What to produce: Retype the records below exactly as they appear, but leave out any pictures.

Excerpted records:

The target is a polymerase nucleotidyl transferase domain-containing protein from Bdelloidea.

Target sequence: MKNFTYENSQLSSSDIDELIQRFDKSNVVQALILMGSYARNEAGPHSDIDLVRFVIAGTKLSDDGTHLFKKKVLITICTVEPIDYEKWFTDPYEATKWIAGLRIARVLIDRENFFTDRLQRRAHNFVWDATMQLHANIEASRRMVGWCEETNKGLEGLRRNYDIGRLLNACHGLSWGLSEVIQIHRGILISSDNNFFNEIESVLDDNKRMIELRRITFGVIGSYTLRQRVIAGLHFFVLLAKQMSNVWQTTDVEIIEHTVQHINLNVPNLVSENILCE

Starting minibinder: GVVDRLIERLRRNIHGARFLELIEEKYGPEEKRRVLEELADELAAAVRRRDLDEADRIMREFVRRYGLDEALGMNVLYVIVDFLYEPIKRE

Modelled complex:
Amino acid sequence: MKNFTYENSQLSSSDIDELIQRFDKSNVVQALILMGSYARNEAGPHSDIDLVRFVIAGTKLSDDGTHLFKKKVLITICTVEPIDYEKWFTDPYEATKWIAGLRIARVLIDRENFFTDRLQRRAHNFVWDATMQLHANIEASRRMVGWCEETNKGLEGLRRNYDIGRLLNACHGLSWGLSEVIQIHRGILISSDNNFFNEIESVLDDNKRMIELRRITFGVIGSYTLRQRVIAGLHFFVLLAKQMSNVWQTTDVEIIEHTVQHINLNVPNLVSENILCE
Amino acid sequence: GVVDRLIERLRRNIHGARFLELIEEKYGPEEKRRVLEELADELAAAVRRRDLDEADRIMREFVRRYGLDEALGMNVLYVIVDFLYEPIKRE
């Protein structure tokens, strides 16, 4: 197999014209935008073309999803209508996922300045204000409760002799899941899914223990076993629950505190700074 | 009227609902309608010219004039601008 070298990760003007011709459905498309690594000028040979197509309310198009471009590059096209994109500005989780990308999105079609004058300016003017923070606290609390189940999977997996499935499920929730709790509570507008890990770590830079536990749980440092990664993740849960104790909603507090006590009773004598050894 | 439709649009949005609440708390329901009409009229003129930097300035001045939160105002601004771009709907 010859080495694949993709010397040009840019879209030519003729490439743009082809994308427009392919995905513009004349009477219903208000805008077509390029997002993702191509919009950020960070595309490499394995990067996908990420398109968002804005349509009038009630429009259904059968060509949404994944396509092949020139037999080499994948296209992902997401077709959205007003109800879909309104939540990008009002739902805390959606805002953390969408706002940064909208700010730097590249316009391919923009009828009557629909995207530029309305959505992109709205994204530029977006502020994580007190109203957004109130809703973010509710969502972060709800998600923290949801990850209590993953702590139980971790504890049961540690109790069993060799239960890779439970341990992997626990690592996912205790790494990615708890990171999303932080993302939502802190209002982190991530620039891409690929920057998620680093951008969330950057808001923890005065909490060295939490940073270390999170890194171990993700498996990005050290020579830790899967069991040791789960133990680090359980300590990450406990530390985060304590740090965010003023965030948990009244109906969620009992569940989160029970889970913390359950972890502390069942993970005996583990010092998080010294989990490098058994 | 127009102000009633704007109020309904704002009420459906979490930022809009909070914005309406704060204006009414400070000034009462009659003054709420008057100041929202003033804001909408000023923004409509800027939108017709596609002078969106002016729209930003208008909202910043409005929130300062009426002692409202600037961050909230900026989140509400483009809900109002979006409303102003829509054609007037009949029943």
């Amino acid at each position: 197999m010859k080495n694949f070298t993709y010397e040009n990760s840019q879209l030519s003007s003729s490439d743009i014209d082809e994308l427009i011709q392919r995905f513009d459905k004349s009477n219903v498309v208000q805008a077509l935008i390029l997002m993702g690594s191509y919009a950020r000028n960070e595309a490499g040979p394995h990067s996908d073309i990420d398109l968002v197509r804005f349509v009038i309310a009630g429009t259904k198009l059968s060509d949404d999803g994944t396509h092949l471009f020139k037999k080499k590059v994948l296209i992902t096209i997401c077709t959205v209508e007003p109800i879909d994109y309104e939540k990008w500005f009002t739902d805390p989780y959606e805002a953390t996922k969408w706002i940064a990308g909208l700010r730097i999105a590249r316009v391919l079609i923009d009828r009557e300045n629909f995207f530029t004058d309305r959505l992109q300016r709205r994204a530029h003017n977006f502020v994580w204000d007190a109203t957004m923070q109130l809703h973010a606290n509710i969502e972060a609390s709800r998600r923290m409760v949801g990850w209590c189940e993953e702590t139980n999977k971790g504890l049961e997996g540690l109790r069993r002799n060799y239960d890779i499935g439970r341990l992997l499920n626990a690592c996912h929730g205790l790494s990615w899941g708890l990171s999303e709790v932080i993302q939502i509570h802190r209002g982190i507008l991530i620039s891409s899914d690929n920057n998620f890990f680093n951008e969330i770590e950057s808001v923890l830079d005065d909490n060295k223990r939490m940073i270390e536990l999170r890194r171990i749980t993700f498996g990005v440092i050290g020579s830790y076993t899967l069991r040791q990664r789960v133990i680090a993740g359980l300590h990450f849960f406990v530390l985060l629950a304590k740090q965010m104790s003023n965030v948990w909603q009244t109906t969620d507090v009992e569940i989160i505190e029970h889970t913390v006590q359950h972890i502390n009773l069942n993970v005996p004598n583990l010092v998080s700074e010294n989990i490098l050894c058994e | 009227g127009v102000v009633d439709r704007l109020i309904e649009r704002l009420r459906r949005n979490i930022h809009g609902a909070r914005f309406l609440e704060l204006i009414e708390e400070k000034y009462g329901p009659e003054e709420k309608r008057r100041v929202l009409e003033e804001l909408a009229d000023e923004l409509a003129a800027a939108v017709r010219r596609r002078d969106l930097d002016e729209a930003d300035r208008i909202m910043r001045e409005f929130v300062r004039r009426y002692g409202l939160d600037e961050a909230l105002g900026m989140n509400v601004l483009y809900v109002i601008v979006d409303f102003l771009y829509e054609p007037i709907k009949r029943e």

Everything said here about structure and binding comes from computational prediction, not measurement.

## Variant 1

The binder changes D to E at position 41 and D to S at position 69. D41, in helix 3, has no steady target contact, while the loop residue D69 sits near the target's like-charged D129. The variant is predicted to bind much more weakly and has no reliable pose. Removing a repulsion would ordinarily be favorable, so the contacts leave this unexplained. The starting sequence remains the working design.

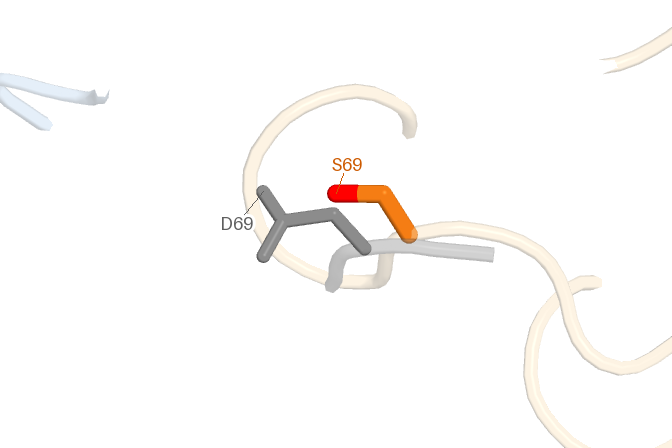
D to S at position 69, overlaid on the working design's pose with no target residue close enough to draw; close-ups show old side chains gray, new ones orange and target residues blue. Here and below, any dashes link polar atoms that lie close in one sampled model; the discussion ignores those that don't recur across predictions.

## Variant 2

Solution:
The target is a polymerase nucleotidyl transferase domain-containing protein from Bdelloidea.

Target sequence: MKNFTYENSQLSSSDIDELIQRFDKSNVVQALILMGSYARNEAGPHSDIDLVRFVIAGTKLSDDGTHLFKKKVLITICTVEPIDYEKWFTDPYEATKWIAGLRIARVLIDRENFFTDRLQRRAHNFVWDATMQLHANIEASRRMVGWCEETNKGLEGLRRNYDIGRLLNACHGLSWGLSEVIQIHRGILISSDNNFFNEIESVLDDNKRMIELRRITFGVIGSYTLRQRVIAGLHFFVLLAKQMSNVWQTTDVEIIEHTVQHINLNVPNLVSENILCE

Starting minibinder: GVVDRLIERLRRNIHGARFLELIEEKYGPEEKRRVLEELADELAAAVRRRDLDEADRIMREFVRRYGLDEALGMNVLYVIVDFLYEPIKRE

Modelled complex:
Amino acid sequence: MKNFTYENSQLSSSDIDELIQRFDKSNVVQALILMGSYARNEAGPHSDIDLVRFVIAGTKLSDDGTHLFKKKVLITICTVEPIDYEKWFTDPYEATKWIAGLRIARVLIDRENFFTDRLQRRAHNFVWDATMQLHANIEASRRMVGWCEETNKGLEGLRRNYDIGRLLNACHGLSWGLSEVIQIHRGILISSDNNFFNEIESVLDDNKRMIELRRITFGVIGSYTLRQRVIAGLHFFVLLAKQMSNVWQTTDVEIIEHTVQHINLNVPNLVSENILCE
Amino acid sequence: GVVDRLIERLRRNIHGARFLELIEEKYGPEEKRRVLEELADELAAAVRRRDLDEADRIMREFVRRYGLDEALGMNVLYVIVDFLYEPIKRE
């Protein structure tokens, strides 16, 4: 197999014209935008073309999803209508996922300045204000409760002799899941899914223990076993629950505190700074 | 009227609902309608010219004039601008 070298990760003007011709459905498309690594000028040979197509309310198009471009590059096209994109500005989780990308999105079609004058300016003017923070606290609390189940999977997996499935499920929730709790509570507008890990770590830079536990749980440092990664993740849960104790909603507090006590009773004598050894 | 439709649009949005609440708390329901009409009229003129930097300035001045939160105002601004771009709907 010859080495694949993709010397040009840019879209030519003729490439743009082809994308427009392919995905513009004349009477219903208000805008077509390029997002993702191509919009950020960070595309490499394995990067996908990420398109968002804005349509009038009630429009259904059968060509949404994944396509092949020139037999080499994948296209992902997401077709959205007003109800879909309104939540990008009002739902805390959606805002953390969408706002940064909208700010730097590249316009391919923009009828009557629909995207530029309305959505992109709205994204530029977006502020994580007190109203957004109130809703973010509710969502972060709800998600923290949801990850209590993953702590139980971790504890049961540690109790069993060799239960890779439970341990992997626990690592996912205790790494990615708890990171999303932080993302939502802190209002982190991530620039891409690929920057998620680093951008969330950057808001923890005065909490060295939490940073270390999170890194171990993700498996990005050290020579830790899967069991040791789960133990680090359980300590990450406990530390985060304590740090965010003023965030948990009244109906969620009992569940989160029970889970913390359950972890502390069942993970005996583990010092998080010294989990490098058994 | 127009102000009633704007109020309904704002009420459906979490930022809009909070914005309406704060204006009414400070000034009462009659003054709420008057100041929202003033804001909408000023923004409509800027939108017709596609002078969106002016729209930003208008909202910043409005929130300062009426002692409202600037961050909230900026989140509400483009809900109002979006409303102003829509054609007037009949029943």
């Amino acid at each position: 197999m010859k080495n694949f070298t993709y010397e040009n990760s840019q879209l030519s003007s003729s490439d743009i014209d082809e994308l427009i011709q392919r995905f513009d459905k004349s009477n219903v498309v208000q805008a077509l935008i390029l997002m993702g690594s191509y919009a950020r000028n960070e595309a490499g040979p394995h990067s996908d073309i990420d398109l968002v197509r804005f349509v009038i309310a009630g429009t259904k198009l059968s060509d949404d999803g994944t396509h092949l471009f020139k037999k080499k590059v994948l296209i992902t096209i997401c077709t959205v209508e007003p109800i879909d994109y309104e939540k990008w500005f009002t739902d805390p989780y959606e805002a953390t996922k969408w706002i940064a990308g909208l700010r730097i999105a590249r316009v391919l079609i923009d009828r009557e300045n629909f995207f530029t004058d309305r959505l992109q300016r709205r994204a530029h003017n977006f502020v994580w204000d007190a109203t957004m923070q109130l809703h973010a606290n509710i969502e972060a609390s709800r998600r923290m409760v949801g990850w209590c189940e993953e702590t139980n999977k971790g504890l049961e997996g540690l109790r069993r002799n060799y239960d890779i499935g439970r341990l992997l499920n626990a690592c996912h929730g205790l790494s990615w899941g708890l990171s999303e709790v932080i993302q939502i509570h802190r209002g982190i507008l991530i620039s891409s899914d690929n920057n998620f890990f680093n951008e969330i770590e950057s808001v923890l830079d005065d909490n060295k223990r939490m940073i270390e536990l999170r890194r171990i749980t993700f498996g990005v440092i050290g020579s830790y076993t899967l069991r040791q990664r789960v133990i680090a993740g359980l300590h990450f849960f406990v530390l985060l629950a304590k740090q965010m104790s003023n965030v948990w909603q009244t109906t969620d507090v009992e569940i989160i505190e029970h889970t913390v006590q359950h972890i502390n009773l069942n993970v005996p004598n583990l010092v998080s700074e010294n989990i490098l050894c058994e | 009227g127009v102000v009633d439709r704007l109020i309904e649009r704002l009420r459906r949005n979490i930022h809009g609902a909070r914005f309406l609440e704060l204006i009414e708390e400070k000034y009462g329901p009659e003054e709420k309608r008057r100041v929202l009409e003033e804001l909408a009229d000023e923004l409509a003129a800027a939108v017709r010219r596609r002078d969106l930097d002016e729209a930003d300035r208008i909202m910043r001045e409005f929130v300062r004039r009426y002692g409202l939160d600037e961050a909230l105002g900026m989140n509400v601004l483009y809900v109002i601008v979006d409303f102003l771009y829509e054609p007037i709907k009949r029943e």

Everything said here about structure and binding comes from computational prediction, not measurement.

## Variant 1

The binder changes D to E at position 41 and D to S at position 69. D41, in helix 3, has no steady target contact, while the loop residue D69 sits near the target's like-charged D129. The variant is predicted to bind much more weakly and has no reliable pose. Removing a repulsion would ordinarily be favorable, so the contacts leave this unexplained. The starting sequence remains the working design.

D to S at position 69, overlaid on the working design's pose with no target residue close enough to draw; close-ups show old side chains gray, new ones orange and target residues blue. Here and below, any dashes link polar atoms that lie close in one sampled model; the discussion ignores those that don't recur across predictions.

## Variant 2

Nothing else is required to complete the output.